> _Exercise requirements_: Within the records, find every line that includes the word "beside" and copy it.

··· Records provided ···

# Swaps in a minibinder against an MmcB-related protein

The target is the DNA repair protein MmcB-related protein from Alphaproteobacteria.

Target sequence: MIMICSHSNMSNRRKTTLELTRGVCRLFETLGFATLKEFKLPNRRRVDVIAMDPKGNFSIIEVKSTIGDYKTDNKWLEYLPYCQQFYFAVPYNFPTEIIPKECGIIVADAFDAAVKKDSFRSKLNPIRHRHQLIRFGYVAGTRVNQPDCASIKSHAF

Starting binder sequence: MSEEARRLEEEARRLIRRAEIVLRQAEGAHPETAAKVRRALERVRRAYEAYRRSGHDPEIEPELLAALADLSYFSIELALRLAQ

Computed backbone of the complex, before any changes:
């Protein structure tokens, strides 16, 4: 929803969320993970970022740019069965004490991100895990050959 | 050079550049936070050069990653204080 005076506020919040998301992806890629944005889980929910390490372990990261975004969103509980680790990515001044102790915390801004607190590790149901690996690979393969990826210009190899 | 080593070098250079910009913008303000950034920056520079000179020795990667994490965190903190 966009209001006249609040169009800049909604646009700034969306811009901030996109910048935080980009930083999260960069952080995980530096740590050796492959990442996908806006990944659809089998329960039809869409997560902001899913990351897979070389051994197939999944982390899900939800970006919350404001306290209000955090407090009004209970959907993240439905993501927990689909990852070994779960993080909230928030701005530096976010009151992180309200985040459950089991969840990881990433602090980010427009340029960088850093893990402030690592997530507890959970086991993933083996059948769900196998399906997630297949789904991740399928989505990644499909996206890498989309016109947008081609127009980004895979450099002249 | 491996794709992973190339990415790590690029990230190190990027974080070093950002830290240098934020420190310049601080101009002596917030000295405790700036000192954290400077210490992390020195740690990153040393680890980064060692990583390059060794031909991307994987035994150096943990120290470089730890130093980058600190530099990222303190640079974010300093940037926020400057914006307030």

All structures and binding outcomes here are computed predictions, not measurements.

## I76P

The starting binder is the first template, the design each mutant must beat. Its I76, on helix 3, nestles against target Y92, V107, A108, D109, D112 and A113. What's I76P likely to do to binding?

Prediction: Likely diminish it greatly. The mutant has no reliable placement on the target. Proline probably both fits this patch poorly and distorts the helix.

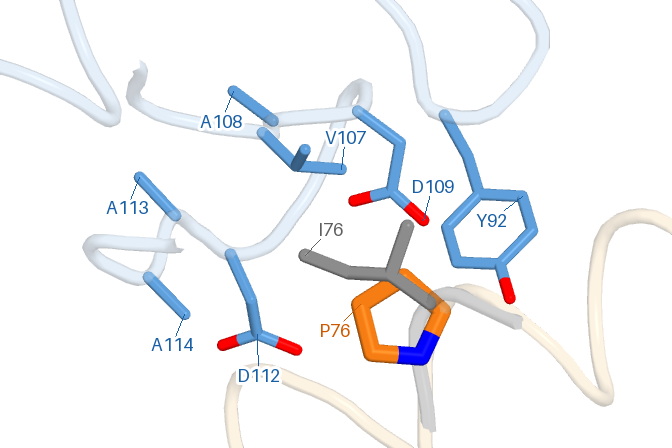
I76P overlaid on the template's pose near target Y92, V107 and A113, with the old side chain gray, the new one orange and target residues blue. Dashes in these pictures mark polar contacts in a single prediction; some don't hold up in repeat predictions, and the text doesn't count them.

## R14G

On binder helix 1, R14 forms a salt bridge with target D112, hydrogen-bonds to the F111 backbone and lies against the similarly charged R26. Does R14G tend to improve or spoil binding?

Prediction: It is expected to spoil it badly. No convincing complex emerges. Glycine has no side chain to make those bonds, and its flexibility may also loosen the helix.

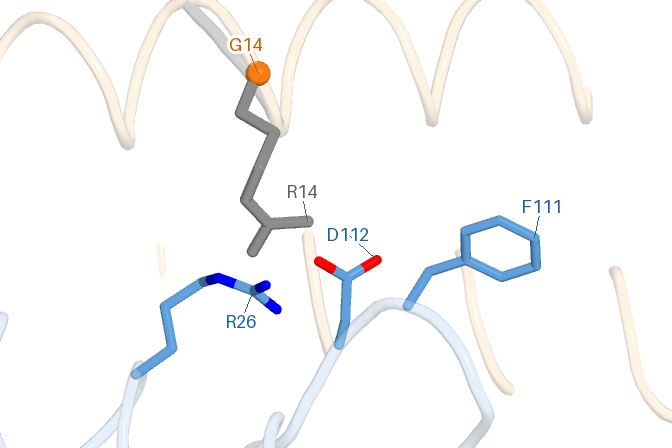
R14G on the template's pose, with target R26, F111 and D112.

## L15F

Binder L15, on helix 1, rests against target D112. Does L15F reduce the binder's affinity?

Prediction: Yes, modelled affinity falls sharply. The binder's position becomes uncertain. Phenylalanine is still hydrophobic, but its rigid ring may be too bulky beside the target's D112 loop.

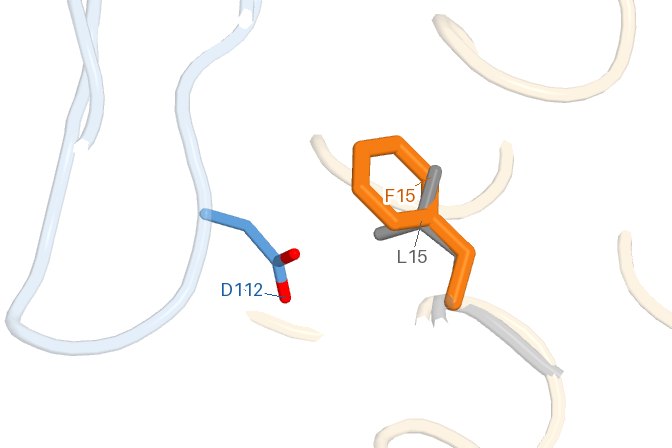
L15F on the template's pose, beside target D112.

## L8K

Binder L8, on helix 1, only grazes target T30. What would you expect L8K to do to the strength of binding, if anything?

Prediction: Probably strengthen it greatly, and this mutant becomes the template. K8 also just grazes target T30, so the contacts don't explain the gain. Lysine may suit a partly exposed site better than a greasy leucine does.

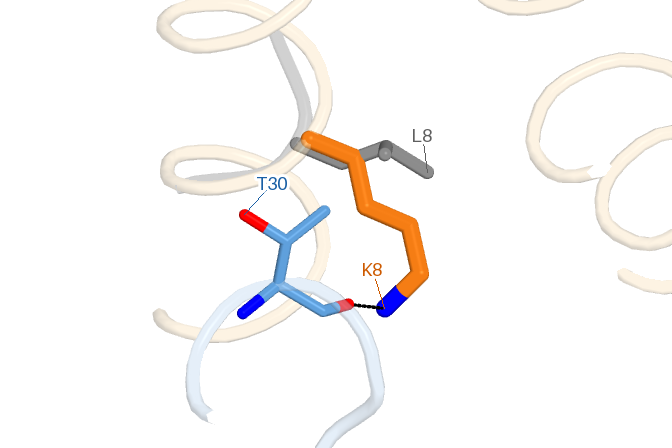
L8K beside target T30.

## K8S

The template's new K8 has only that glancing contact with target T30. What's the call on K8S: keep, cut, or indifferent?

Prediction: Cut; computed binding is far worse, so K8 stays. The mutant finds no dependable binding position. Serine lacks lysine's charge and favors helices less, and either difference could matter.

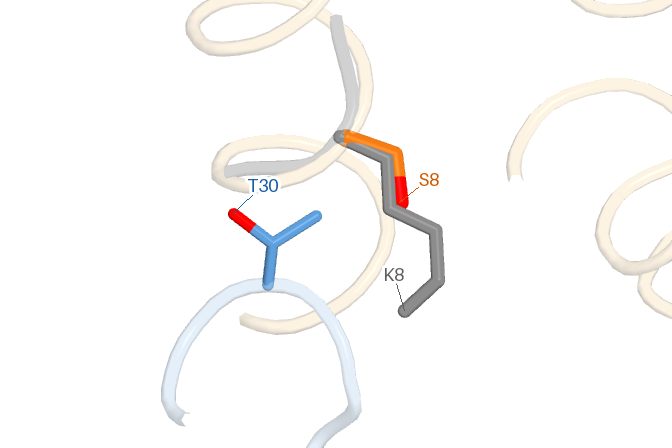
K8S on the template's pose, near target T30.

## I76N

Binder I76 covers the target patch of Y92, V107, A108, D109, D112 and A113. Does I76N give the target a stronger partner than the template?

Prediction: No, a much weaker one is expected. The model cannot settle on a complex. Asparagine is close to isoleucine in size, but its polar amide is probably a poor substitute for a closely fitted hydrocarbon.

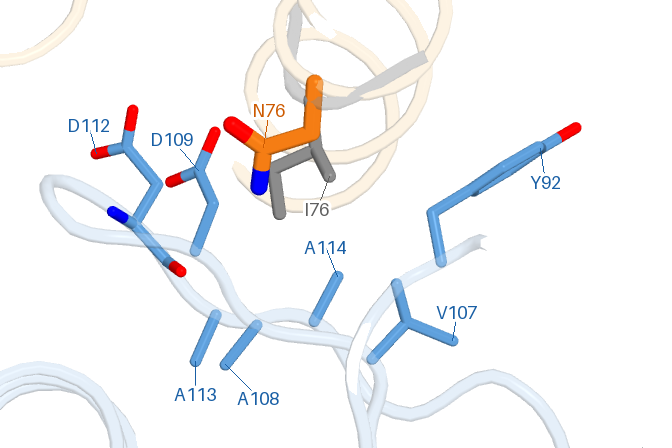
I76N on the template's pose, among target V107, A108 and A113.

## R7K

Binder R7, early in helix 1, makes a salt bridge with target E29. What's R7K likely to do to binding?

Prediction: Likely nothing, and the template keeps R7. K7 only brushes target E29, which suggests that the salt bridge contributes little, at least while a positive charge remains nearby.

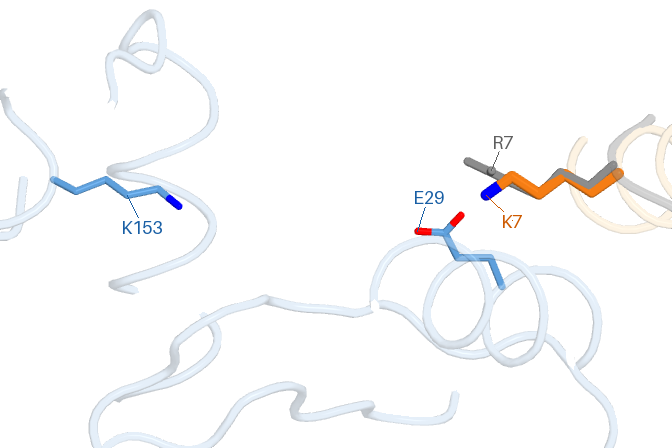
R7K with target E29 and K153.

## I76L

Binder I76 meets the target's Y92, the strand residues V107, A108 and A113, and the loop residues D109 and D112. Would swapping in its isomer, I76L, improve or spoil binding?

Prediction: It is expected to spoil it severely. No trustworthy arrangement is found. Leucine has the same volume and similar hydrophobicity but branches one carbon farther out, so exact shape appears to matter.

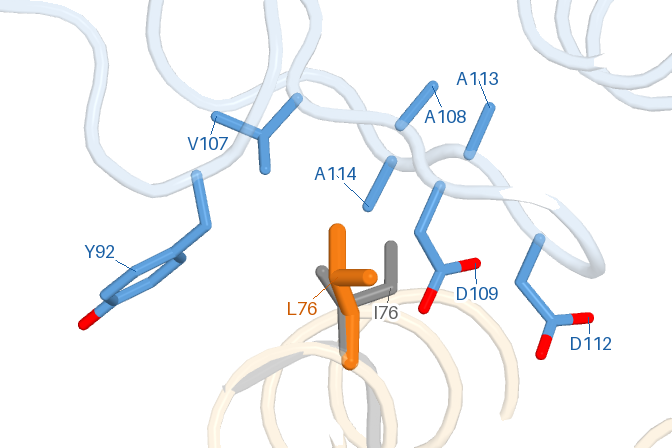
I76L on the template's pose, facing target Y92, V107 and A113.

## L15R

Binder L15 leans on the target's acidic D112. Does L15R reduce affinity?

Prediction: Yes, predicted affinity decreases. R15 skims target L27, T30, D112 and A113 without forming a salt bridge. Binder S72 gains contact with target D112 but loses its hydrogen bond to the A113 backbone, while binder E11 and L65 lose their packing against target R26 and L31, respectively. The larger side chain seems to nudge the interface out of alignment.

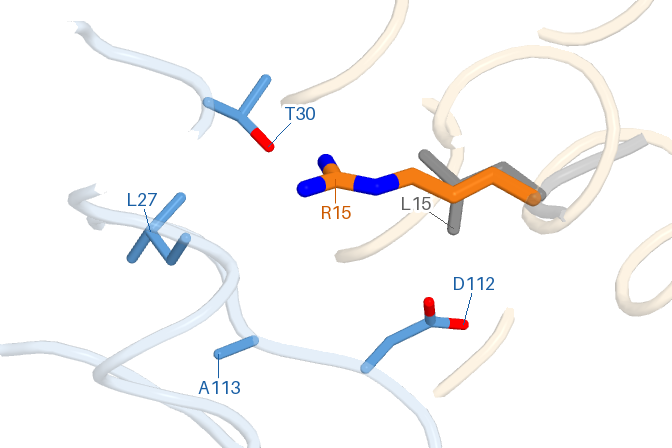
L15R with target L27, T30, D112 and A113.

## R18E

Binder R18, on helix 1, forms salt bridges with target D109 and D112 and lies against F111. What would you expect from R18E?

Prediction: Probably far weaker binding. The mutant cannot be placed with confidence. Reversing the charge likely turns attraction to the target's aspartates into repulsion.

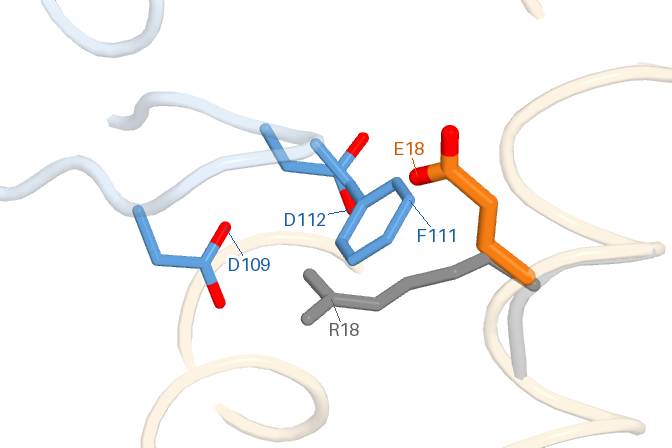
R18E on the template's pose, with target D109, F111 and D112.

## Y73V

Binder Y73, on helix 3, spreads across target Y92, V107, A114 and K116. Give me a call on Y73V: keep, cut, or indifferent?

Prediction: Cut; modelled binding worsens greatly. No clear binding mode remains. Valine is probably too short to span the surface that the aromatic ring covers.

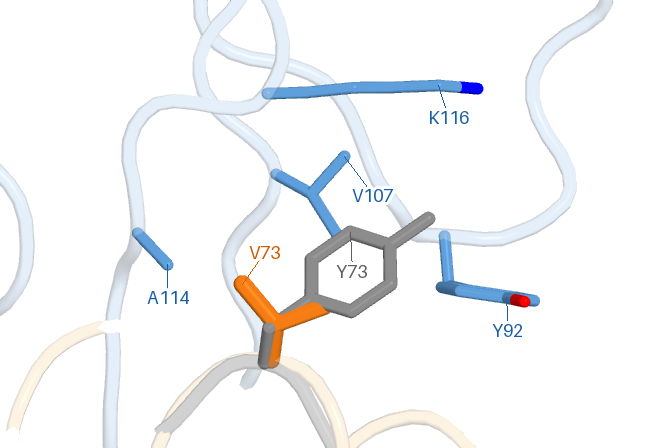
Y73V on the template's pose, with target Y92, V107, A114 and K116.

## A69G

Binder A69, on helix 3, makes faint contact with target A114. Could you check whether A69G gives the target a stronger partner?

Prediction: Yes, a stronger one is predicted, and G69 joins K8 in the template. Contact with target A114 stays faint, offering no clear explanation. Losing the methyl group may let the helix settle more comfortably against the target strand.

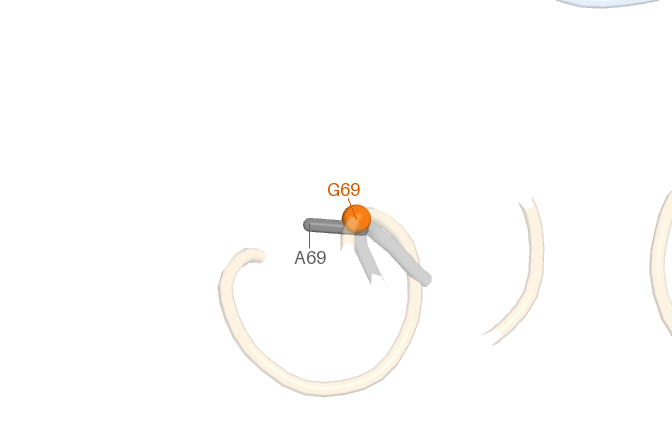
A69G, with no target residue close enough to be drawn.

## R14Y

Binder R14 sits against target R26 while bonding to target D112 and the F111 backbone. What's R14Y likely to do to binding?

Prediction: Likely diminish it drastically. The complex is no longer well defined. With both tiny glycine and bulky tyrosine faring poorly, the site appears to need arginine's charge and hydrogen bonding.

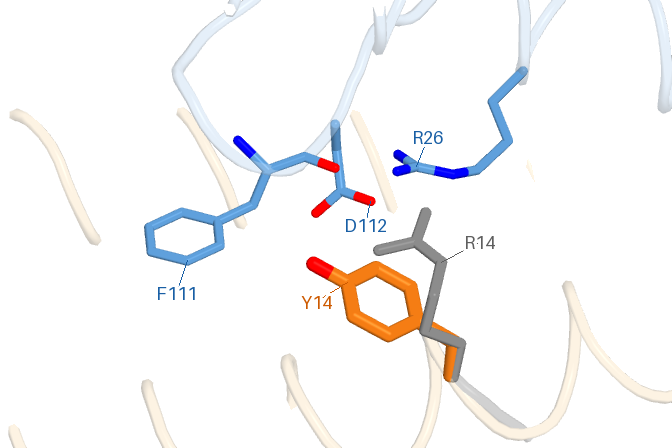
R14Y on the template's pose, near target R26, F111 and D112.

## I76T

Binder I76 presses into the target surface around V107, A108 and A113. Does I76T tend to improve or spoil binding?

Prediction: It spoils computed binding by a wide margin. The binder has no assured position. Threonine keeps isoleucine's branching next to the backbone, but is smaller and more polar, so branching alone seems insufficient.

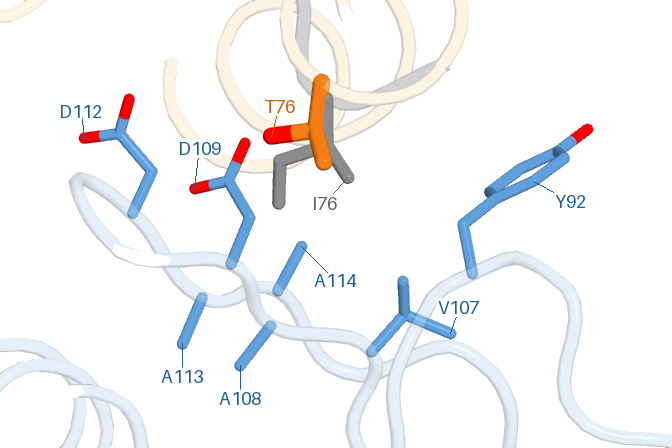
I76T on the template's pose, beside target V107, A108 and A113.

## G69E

···

> _Written solution_:
Prediction: Yes, modelled affinity falls sharply. The binder's position becomes uncertain. Phenylalanine is still hydrophobic, but its rigid ring may be too bulky beside the target's D112 loop.
L15F on the template's pose, beside target D112.
L8K beside target T30.
I76T on the template's pose, beside target V107, A108 and A113.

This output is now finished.